====== Data for review
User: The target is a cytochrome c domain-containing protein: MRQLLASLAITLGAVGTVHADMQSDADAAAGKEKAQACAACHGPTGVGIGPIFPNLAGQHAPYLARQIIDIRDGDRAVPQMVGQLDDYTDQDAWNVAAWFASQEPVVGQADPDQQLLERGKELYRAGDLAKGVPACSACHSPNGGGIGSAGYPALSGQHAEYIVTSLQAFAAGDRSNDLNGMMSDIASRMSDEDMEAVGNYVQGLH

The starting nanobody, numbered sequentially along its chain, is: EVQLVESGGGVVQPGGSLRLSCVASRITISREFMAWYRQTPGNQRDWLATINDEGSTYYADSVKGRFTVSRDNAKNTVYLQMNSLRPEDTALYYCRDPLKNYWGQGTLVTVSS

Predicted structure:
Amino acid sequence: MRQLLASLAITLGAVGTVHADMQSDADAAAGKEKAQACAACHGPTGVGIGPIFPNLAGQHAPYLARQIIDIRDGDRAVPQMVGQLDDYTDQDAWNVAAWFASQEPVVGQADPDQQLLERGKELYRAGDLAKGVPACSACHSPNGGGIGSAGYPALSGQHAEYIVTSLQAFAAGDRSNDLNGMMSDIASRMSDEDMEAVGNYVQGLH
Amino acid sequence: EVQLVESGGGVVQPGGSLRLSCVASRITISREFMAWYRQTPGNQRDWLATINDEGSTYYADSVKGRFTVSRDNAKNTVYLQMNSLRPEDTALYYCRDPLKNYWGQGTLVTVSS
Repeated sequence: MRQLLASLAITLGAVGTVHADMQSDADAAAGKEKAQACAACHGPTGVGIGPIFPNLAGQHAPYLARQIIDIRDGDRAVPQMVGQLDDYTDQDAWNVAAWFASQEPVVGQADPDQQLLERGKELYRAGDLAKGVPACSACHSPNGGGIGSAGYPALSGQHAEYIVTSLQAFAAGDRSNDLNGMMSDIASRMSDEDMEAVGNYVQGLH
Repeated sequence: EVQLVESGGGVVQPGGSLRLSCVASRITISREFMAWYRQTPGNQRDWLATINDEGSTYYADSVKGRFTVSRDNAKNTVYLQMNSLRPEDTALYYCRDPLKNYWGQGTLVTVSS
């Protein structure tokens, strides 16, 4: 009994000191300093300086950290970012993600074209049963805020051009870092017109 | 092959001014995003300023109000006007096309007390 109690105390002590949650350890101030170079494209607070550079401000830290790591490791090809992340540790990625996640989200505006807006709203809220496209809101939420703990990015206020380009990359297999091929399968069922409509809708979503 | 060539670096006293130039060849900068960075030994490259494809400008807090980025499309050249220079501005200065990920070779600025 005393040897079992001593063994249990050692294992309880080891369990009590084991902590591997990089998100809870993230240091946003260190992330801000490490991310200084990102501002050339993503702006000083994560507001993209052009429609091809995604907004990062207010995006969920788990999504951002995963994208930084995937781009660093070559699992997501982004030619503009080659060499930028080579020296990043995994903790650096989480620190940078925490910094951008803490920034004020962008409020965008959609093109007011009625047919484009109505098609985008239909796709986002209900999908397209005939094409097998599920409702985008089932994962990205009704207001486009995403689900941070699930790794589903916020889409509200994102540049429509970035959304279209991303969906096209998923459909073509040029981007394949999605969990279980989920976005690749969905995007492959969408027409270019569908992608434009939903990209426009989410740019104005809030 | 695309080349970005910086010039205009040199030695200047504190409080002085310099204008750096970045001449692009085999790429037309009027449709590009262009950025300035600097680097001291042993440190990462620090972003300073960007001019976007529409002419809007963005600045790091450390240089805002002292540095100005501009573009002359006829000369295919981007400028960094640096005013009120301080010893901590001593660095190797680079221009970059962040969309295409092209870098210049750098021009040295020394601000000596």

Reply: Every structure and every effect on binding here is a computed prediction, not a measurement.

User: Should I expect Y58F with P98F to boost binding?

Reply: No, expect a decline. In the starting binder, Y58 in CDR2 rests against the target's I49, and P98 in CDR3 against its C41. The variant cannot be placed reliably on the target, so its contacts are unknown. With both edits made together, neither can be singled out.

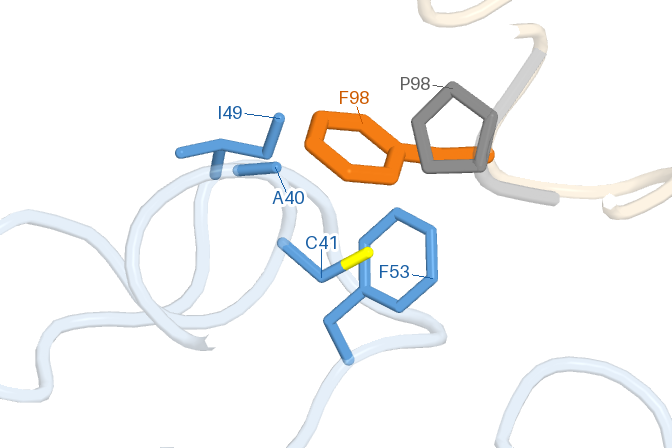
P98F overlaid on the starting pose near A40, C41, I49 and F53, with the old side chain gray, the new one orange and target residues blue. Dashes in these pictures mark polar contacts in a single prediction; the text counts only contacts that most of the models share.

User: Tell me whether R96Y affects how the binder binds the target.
============
_Your instructions_.
Find the line containing "P98F overlaid on" in the data above. Please transcribe it and every line after it, exactly.

_Result of this exercise_.
P98F overlaid on the starting pose near A40, C41, I49 and F53, with the old side chain gray, the new one orange and target residues blue. Dashes in these pictures mark polar contacts in a single prediction; the text counts only contacts that most of the models share.

User: Tell me whether R96Y affects how the binder binds the target.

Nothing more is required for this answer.